Monday, 17 December 2012

Myth #4: We comply with PCI DSS

There are a lot of organisation who think they are compliant with the controls in the PCI DSS, but really aren’t.  There are even more that were compliant at a point of time in the past, but aren’t now.  But let’s for the moment assume that an organisation really is compliant with the 6 objectives, 12 requirements and 225 controls in the PCI DSS.  Does this mean that they are more secure?

The Verizon 2012 Data Breach Investigations Report provides statistics on organisations that suffered a data breach, but should have been compliant with the PCI DSS.  If they were compliant they were 24× less likely to suffer a loss.  This is a really clear statistic, companies really are far more secure if they are compliant with the PCI DSS.

Of course this shouldn’t be a surprise, since the standard is just good security practice, and if organisations take this good practice and apply it to everything, it naturally follows that they will be more secure.

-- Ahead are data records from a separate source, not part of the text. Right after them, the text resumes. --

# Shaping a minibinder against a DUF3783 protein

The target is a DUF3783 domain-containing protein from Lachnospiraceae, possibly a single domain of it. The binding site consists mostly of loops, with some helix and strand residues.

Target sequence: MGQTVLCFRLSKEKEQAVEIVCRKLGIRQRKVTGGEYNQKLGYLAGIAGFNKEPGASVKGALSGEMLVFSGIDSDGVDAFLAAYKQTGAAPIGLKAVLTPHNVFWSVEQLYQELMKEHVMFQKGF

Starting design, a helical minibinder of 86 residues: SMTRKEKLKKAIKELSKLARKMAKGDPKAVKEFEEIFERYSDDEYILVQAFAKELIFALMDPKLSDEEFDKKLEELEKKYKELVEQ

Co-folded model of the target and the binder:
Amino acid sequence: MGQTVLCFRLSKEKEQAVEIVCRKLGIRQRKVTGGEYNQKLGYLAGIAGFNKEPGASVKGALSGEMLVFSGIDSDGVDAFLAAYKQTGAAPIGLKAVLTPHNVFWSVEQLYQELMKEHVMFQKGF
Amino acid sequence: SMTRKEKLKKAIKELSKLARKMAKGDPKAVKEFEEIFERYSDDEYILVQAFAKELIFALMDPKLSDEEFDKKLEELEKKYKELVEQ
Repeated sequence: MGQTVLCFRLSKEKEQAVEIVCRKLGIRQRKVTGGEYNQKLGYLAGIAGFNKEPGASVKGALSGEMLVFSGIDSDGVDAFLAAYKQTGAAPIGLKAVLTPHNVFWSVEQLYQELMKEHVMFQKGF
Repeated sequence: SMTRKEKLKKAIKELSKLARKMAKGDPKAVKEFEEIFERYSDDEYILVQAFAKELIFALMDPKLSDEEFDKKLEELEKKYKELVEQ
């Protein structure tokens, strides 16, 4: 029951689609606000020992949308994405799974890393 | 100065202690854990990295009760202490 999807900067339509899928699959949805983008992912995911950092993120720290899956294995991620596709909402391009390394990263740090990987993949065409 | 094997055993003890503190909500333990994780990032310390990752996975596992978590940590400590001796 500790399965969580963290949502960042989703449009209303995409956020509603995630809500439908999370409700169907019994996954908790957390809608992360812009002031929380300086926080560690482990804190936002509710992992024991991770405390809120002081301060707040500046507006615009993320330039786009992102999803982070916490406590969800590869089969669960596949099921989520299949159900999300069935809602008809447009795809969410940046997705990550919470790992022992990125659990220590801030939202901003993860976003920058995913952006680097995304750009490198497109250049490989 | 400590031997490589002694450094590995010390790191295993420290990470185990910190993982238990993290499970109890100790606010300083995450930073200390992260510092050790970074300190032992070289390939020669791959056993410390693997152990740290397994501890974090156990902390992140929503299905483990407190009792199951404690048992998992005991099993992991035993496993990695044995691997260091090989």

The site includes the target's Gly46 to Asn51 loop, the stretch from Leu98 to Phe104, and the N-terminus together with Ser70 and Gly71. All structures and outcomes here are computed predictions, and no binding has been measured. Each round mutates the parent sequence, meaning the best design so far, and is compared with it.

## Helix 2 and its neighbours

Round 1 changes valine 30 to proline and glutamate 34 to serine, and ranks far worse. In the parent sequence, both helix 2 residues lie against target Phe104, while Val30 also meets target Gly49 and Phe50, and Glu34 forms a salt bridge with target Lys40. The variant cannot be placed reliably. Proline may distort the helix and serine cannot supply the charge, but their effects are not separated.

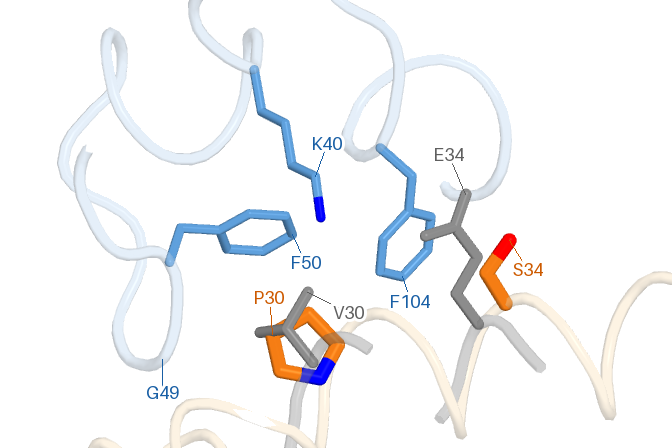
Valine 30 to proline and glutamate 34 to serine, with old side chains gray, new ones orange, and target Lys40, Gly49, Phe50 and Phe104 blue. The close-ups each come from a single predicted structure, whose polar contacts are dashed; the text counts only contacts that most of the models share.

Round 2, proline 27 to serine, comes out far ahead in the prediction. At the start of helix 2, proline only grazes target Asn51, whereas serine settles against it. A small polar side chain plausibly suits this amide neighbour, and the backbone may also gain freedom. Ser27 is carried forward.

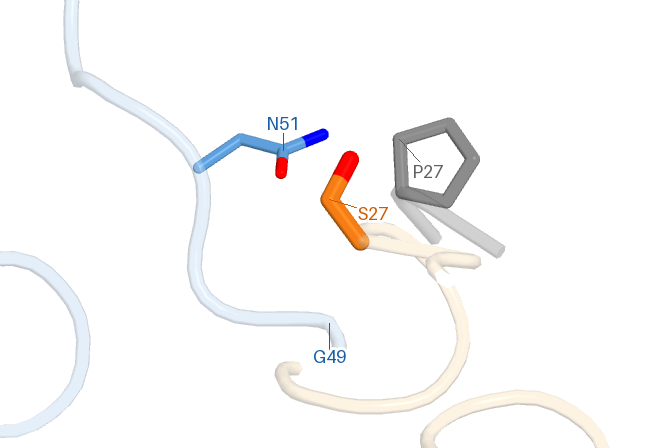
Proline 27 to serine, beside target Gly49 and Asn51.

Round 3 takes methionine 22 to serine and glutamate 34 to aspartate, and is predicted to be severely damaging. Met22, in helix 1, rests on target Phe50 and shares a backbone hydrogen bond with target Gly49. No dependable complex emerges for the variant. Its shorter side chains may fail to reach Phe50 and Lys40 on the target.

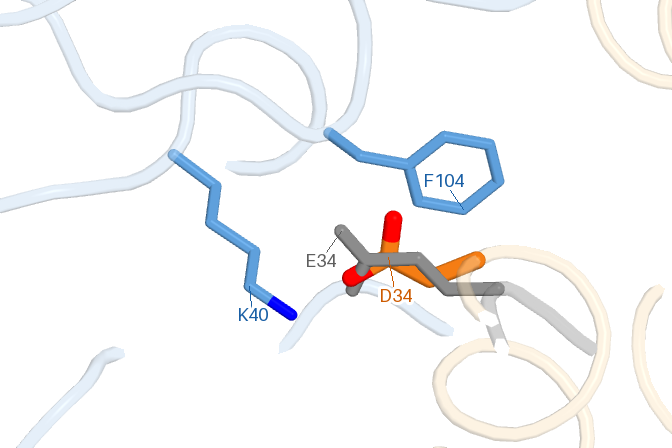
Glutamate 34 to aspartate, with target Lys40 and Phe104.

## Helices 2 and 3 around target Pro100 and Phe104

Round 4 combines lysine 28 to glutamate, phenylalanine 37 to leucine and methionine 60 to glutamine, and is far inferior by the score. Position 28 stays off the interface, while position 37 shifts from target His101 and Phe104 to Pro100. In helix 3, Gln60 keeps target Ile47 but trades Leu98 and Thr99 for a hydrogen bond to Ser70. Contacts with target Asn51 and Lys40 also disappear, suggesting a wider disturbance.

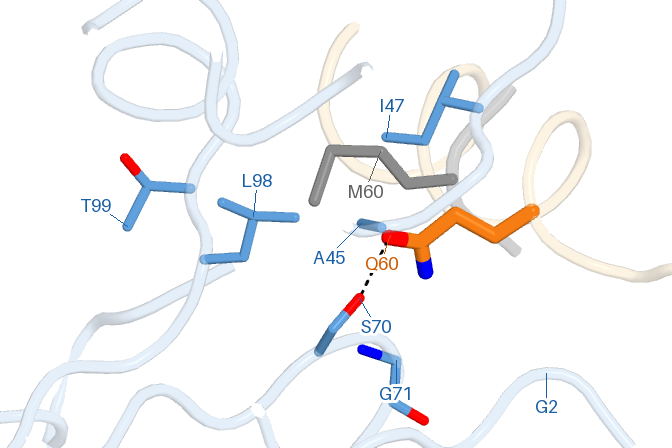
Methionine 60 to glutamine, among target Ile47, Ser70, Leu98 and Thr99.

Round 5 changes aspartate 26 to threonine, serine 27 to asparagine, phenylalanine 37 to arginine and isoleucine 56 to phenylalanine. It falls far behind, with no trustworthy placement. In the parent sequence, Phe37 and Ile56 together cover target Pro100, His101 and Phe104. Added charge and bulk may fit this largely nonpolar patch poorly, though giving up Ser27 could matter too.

But there were still breaches from PCI DSS compliant organisations.  This doesn’t imply that the standard isn’t good enough – there is no such thing as perfect security – but more perhaps reflects that the only part of an organisation covered by the standard is the cardholder data environment.  It’s possible to have a compliant cardholder data environment, but neglect security in other areas, and still get compromised.

Compliance drives security, but does not equal security.

If PCI DSS is used as a basis for the entire security culture, then this myth is confirmed.

Phil Kernick Chief Technology Officer

Tuesday, 11 December 2012

Myth #3: We have the best hardware

We have the best hardware.  We have firewalls from more than one vendor.  We have anti-virus appliances at the gateway.  We have excellent logging capabilities.  We’ve just implemented a data loss prevention solution.  And we’ve had the smartest engineers hook it all up.  Of course we are secure, our vendors told us so!

If you go back to Myth #1, most of the businesses that suffered a data breach had the best hardware.  It didn’t stop the bad guys.

The Verizon 2012 Data Breach Investigations Report has some really enlightening statistics about the timing of data breaches.  Most compromises happened within minutes of initial attack, and data exfiltration happened within minutes of compromise.  But detection of the compromise didn’t happen for months, and containment took weeks after that.  And many of these breaches happened to companies with all the best hardware.

The thinking underpinning this myth is that as technology created the problem, it can also solve it.  As most of these technical systems are scoped, implemented and managed by capable technologists, they are unfortunately blind to the truth.  Information Security is a People Business.  It’s not about the technology.  It’s never been about the technology.

People are the easiest system to attack, and people can subvert any security control.  And much to the annoyance of the technologists, they can’t be patched, and they can’t be upgraded!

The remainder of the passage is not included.